Nun ja, Du hast es irgendwie geahnt. Eine Landung in Düsseldorf wäre durch das Nachtflugverbot ohnehin verhindert. Eventuell wäre ein Flug nach Köln/Bonn mit anschließender Zug- und Taxi-Odyssee eine Lösung, aber das wird ja immer später. Weitere Alternativen? Mit der S-Bahn zum Bahnhof und einen Nachtzug finden? Es ist Pfingsten und feiertags dünnt die Bahn den Nachtverkehr aus. Zurück in die Stadt und ein Hotel suchen und morgen mit dem Zug zurück? In jedem Fall ist der Samstag gelaufen. Da deutet sich noch eine Reisemöglichkeit an. Deine Nachbarn aus der Warteschlange schlagen einen Mietwagen vor. In fünf Stunden wäre die Strecke Flughafen-Flughafen zu schaffen. Dann noch ein Taxi und Du wärst gegen 4 Uhr morgens in Deinem eigenen Bett. Nicht gut, aber besser als länger hier herumzustehen. Das finden auch andere, und die Idee gewinnt Anhänger. Es dauert etwas, bis sich die richtige Gruppe zusammenfindet. Du würdest ja nicht zu jedem nachts ins Auto steigen. Um Mitternacht sitzt Du im Auto, mit dem Kopf an die Seitenscheibe gelehnt döst Du vor Dich hin.

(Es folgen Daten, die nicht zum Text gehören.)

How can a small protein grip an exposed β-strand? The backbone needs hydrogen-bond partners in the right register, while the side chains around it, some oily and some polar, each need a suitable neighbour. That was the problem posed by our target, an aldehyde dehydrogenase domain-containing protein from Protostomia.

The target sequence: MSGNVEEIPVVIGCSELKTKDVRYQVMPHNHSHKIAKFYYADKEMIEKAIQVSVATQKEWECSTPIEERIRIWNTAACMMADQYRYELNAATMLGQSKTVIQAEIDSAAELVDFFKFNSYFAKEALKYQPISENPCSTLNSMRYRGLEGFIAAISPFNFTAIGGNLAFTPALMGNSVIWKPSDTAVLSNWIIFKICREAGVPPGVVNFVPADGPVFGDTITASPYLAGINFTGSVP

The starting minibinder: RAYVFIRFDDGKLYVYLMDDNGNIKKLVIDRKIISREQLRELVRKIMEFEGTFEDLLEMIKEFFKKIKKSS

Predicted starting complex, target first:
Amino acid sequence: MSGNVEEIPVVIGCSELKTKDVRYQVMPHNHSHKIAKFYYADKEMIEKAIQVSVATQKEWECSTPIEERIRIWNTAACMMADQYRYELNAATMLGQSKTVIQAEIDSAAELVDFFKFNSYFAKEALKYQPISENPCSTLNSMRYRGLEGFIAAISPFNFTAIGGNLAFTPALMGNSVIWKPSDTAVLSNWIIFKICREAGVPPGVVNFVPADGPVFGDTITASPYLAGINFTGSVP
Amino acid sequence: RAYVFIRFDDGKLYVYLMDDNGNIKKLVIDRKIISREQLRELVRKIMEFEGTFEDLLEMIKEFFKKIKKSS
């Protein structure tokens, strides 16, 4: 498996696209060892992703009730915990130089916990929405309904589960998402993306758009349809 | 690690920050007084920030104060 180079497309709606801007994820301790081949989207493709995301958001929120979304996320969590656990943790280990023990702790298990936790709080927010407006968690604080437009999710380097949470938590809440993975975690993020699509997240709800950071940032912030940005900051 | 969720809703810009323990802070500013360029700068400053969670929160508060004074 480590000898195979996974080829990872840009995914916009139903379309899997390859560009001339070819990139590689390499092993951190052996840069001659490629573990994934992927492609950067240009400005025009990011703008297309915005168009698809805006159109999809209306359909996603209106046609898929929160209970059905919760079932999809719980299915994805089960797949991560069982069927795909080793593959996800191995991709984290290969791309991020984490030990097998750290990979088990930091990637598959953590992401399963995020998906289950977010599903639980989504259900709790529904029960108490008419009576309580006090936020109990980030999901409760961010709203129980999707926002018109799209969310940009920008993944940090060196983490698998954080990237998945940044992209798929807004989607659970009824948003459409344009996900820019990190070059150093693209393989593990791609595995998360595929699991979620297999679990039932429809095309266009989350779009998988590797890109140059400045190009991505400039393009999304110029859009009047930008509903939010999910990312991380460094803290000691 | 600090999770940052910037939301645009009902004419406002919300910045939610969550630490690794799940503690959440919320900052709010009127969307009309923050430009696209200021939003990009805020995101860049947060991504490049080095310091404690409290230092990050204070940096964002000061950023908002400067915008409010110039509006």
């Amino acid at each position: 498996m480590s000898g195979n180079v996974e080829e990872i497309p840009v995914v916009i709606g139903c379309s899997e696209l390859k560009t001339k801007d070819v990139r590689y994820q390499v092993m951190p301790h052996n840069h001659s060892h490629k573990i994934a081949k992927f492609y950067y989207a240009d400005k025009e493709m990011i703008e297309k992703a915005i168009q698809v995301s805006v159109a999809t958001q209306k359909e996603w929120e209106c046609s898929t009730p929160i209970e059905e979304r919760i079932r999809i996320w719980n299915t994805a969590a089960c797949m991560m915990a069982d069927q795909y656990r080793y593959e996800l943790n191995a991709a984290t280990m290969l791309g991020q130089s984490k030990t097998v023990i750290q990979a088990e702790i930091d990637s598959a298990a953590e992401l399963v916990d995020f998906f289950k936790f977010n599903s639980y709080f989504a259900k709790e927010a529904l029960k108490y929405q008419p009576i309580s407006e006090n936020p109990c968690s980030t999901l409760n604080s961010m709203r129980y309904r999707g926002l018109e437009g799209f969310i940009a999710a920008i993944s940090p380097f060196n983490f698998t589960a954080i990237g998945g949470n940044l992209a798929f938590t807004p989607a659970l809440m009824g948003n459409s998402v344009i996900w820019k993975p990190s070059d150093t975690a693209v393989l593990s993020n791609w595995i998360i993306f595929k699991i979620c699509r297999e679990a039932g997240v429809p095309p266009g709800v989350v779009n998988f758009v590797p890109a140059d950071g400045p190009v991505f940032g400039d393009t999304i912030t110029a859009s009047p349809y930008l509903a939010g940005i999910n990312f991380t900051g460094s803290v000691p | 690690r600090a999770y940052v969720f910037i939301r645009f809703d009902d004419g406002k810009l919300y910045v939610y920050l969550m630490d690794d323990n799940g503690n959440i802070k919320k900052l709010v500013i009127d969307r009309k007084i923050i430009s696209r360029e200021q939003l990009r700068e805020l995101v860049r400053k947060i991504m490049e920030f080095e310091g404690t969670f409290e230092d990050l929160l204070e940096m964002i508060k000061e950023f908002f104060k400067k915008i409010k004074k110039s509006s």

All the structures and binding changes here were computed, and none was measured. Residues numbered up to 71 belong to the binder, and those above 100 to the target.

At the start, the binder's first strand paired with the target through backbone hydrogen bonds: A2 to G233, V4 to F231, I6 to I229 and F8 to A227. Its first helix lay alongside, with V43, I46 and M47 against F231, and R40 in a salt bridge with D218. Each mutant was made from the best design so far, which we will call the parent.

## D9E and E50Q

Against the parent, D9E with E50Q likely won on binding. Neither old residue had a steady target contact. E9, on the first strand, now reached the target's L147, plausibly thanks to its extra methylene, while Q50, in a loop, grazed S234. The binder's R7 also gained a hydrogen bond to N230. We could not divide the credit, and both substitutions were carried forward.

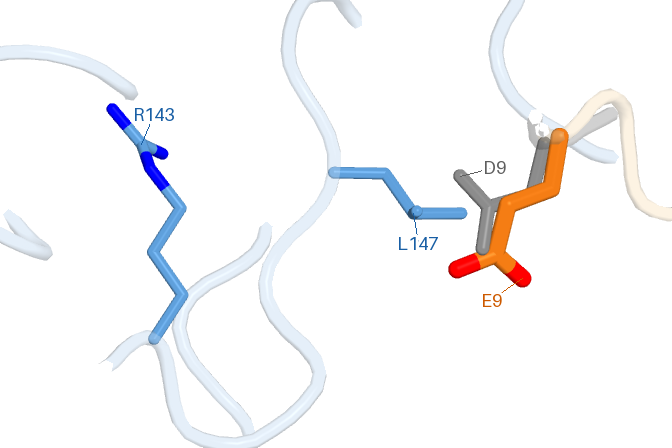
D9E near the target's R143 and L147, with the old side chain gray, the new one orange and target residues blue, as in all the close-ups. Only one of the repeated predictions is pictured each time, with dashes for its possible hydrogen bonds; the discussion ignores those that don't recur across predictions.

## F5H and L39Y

Von Deiner Airline hörst Du übrigens nichts mehr. Genaugenommen hast Du nicht nur nichts für den Preis Deines Flugtickets bekommen; durch das Unterlassen zeitnaher Informationen haben Sie Dir auch noch alle Möglichkeiten genommen rechtzeitig umzuplanen. Und jetzt sage keiner, die könnten nichts dafür. Wenn eine Airline keinen Plan B hat oder wenn das Plan B war, dann hat sie ihre unternehmerische Existenzberechtigung zu Recht verloren. Der Name der Airline? Irgendwas mit Berlin oder so.